The comment that wasn't free


January 12, 2011

An article attacking our paper on bogus students appeared in the Guardian on 9/01/11. The response below was offered to the paper but they declined to publish.

Bogus foreign students, and indeed bogus colleges in Britain, are a serious problem - not withstanding the IPPR attempts to quibble with our description of some of the costs. Bogus colleges damage the reputation of British higher education - its key selling point. And bogus students cost the tax payer hundreds of millions of pounds a year.

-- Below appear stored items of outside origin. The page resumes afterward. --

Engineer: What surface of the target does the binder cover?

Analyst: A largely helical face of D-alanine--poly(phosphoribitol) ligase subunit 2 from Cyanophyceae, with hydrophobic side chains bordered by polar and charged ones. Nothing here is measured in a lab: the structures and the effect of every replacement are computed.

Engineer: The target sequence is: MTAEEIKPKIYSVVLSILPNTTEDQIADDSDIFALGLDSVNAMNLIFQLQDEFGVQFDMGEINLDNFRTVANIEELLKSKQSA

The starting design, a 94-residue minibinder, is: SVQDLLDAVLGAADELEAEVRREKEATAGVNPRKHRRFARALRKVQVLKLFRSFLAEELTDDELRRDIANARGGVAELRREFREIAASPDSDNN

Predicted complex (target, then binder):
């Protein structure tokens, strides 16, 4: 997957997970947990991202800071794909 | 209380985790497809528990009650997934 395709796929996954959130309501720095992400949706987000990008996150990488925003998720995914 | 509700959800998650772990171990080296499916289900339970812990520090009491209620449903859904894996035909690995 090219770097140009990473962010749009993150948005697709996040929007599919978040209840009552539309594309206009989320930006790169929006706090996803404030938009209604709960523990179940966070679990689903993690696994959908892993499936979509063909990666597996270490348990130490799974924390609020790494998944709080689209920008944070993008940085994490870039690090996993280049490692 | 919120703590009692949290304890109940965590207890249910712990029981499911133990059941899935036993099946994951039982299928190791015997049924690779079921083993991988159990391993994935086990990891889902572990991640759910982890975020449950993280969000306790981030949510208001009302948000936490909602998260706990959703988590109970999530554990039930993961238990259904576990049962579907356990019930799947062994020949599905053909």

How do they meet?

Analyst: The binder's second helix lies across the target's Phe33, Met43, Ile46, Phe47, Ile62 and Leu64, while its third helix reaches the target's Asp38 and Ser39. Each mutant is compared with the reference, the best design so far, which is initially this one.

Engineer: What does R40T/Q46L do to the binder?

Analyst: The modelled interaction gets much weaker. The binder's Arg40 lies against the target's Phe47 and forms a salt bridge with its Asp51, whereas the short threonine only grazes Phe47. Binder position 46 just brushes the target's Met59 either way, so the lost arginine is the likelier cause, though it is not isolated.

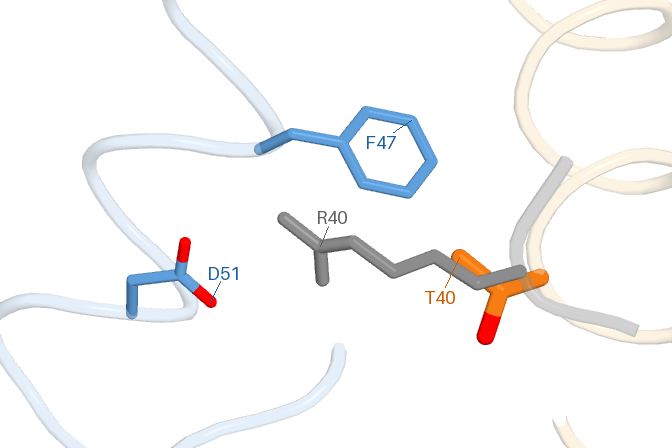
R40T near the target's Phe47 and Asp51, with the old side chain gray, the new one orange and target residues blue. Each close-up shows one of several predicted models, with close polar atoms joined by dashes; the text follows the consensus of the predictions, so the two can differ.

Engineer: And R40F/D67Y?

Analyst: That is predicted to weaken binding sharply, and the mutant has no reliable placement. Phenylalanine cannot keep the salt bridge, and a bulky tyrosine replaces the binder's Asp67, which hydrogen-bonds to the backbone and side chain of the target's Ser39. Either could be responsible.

To take the quibbles first. The IPPR suggested that the data are uncertain, that we exaggerated the numbers and that we relied on the lump of Labour fallacy. In dealing with illegal behaviour it is surely obvious that the data will be weak - that is why we presented our results as a broad range from just over £300 million to just under £500 million a year. Secondly, our paper specifically states that the number of jobs in an economy is not fixed but at times of high unemployment illegal immigrants, by working illegally take jobs that otherwise might well be available for a British worker who remains unemployed.

The broader position is that we are admitting nearly half a million students, student visitors and their dependants to Britain every year. The previous system of interviewing has effectively been abolished and there are still no checks on foreigners departing the UK.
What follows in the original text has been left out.